Now, I myself have very little in the way of ambition. Never have, and probably never will. People seem to think that's a bad thing, and it used to worry me, but it's pretty peaceful, actually. I have interests and plans, even the lofty kind, but I won't hang my life's happiness on them. The way people do that to themselves is a crying shame.
posted by zennie at 11:17 AM on October 3, 2007


I notice that several commenters on this thread wrongly reinterpreted my comment under the pretense of agreeing with it. For that reason, I want to be more clear.

A teenager saying to his parents he thinks he might have ADD doesn't make it so. I'm not very concerned about that.

A teenager saying to his parents that he is abusing prescription ADD treatments should sound the buzzer, turn on the siren, run the big red flashing light. These drugs - amphetamines and related compounds - are some of the most addictive substances known to man. People with ADD use them under careful medical supervision to function better - and deal with the terrible side effects as best they can. But they are abused by other folks for their euphoric properties - by all accounts it feels very good to abuse amphetamine, much as it does to abuse cocaine.

Your kid might be taking amphetamine or methyphenidate and thinking "Wow this makes me feel good! Therefore I must have ADD!" Obviously this isn't a correct conclusion. What it is is a big problem and it needs to be addressed soonest.
posted by ikkyu2 at 4:00 PM on October 3, 2007 [1 favorite]

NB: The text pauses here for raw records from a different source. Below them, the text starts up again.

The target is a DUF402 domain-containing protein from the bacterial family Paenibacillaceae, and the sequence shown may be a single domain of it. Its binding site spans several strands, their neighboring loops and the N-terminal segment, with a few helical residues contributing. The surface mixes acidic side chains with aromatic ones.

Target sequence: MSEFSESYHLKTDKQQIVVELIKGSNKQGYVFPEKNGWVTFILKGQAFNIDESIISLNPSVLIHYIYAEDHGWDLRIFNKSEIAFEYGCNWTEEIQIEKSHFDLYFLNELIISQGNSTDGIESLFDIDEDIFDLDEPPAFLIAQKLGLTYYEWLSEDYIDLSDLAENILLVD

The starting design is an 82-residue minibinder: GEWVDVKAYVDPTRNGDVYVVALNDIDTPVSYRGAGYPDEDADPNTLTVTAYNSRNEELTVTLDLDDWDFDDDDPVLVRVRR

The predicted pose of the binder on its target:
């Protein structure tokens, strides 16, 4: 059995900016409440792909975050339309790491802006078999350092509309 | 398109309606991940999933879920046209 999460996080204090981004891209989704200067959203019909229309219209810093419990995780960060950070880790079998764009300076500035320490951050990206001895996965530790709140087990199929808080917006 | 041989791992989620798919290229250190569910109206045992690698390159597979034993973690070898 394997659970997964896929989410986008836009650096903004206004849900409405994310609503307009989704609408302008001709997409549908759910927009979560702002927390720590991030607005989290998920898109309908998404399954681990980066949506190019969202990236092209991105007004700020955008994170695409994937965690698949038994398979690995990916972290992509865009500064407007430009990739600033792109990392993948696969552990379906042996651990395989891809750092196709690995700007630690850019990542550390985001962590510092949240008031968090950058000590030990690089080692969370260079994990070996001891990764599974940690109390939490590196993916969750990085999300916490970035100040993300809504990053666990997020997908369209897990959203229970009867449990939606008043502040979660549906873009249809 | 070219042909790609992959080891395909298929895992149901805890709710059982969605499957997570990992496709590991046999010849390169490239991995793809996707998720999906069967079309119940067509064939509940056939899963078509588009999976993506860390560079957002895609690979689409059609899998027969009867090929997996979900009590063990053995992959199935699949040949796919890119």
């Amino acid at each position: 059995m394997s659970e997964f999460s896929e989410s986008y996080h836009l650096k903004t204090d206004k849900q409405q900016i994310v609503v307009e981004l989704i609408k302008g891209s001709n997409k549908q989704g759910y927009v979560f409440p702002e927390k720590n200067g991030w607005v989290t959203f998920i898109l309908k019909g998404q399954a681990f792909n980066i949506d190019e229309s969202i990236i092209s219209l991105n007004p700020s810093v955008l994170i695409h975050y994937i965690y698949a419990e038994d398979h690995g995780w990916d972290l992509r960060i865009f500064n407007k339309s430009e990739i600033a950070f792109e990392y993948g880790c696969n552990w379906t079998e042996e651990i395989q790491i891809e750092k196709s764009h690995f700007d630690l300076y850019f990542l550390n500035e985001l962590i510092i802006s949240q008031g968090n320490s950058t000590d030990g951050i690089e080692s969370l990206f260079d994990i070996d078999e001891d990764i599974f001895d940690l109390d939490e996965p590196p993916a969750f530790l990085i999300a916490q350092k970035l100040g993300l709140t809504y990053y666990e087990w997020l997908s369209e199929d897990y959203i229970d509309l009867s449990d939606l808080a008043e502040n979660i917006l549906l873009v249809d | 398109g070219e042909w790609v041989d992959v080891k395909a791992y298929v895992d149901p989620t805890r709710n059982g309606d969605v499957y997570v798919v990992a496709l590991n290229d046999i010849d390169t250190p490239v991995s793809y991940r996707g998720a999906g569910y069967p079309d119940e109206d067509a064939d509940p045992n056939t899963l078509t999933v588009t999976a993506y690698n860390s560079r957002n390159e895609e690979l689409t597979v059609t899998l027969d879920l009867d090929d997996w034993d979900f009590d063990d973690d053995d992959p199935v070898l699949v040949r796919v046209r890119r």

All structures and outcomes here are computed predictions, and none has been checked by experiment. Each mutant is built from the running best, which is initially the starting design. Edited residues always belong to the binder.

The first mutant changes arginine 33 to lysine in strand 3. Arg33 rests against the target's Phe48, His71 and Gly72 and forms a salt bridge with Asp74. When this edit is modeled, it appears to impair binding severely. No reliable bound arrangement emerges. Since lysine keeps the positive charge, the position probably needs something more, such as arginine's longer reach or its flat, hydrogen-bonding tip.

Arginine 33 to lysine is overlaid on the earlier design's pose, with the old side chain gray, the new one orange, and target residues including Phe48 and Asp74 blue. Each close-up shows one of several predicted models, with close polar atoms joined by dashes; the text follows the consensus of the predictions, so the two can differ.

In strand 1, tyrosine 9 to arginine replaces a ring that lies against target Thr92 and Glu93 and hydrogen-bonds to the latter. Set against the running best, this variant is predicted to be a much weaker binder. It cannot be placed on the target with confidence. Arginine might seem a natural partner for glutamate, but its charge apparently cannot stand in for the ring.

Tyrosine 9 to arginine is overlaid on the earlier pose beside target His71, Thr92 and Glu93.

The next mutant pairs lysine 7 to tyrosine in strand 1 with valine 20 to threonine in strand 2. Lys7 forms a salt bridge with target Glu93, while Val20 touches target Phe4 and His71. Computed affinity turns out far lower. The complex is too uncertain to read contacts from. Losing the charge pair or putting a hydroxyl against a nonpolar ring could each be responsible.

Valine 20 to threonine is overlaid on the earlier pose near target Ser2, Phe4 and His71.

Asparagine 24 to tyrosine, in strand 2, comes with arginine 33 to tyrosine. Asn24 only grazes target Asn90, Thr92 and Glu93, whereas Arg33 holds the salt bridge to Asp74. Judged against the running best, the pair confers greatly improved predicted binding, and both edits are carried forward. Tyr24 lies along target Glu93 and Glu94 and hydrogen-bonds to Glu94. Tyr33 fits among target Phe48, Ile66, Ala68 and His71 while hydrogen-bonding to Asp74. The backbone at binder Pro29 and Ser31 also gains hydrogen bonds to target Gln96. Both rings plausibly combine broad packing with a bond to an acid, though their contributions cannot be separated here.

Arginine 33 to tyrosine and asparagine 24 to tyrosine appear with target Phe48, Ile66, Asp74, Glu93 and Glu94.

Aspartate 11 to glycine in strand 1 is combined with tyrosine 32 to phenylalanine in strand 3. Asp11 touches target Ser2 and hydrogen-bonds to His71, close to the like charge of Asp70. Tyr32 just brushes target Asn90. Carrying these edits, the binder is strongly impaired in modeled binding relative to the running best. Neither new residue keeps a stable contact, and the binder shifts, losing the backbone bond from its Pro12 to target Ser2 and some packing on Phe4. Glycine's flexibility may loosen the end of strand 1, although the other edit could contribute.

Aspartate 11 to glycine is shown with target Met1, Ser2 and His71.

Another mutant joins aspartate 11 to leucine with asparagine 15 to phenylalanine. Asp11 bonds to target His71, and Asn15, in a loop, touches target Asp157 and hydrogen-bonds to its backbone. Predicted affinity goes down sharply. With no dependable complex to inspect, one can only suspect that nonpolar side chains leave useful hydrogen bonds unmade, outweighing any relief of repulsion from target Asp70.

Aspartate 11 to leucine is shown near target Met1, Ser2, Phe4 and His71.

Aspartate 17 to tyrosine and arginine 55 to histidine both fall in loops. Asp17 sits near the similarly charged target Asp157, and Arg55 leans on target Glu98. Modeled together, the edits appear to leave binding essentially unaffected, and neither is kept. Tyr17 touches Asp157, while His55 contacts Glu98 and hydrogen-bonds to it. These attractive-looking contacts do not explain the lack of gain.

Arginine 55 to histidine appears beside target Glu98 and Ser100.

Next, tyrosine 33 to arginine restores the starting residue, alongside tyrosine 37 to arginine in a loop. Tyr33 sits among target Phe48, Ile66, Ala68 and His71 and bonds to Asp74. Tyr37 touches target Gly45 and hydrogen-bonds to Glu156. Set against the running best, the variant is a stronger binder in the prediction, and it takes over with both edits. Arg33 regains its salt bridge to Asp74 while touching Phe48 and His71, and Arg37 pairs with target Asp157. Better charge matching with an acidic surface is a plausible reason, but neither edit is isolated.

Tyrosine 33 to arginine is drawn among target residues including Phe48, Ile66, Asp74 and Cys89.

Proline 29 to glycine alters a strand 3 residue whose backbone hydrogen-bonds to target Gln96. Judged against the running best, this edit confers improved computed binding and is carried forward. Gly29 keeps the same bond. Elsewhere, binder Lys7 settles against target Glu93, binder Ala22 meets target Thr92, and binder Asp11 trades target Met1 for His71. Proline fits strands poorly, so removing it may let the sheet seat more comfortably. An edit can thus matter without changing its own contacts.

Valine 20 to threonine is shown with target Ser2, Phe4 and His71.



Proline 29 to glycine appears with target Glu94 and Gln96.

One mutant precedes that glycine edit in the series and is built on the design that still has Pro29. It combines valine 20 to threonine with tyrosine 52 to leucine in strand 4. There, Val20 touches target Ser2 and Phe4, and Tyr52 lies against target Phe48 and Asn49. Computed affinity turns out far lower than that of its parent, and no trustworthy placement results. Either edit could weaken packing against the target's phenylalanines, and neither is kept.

Another "I was the same as your son at his age" comment.

Nobody pressured me to do anything with my potential. Consequently I went seriously off the rails.

I'm 25 now and I'm starting medical school soon.

Let him find his own way. If he's as smart as you say, he will find something. But if he doesn't, it's his life, not yours -- so you're going to have to find a way to support him. Because you can't change him.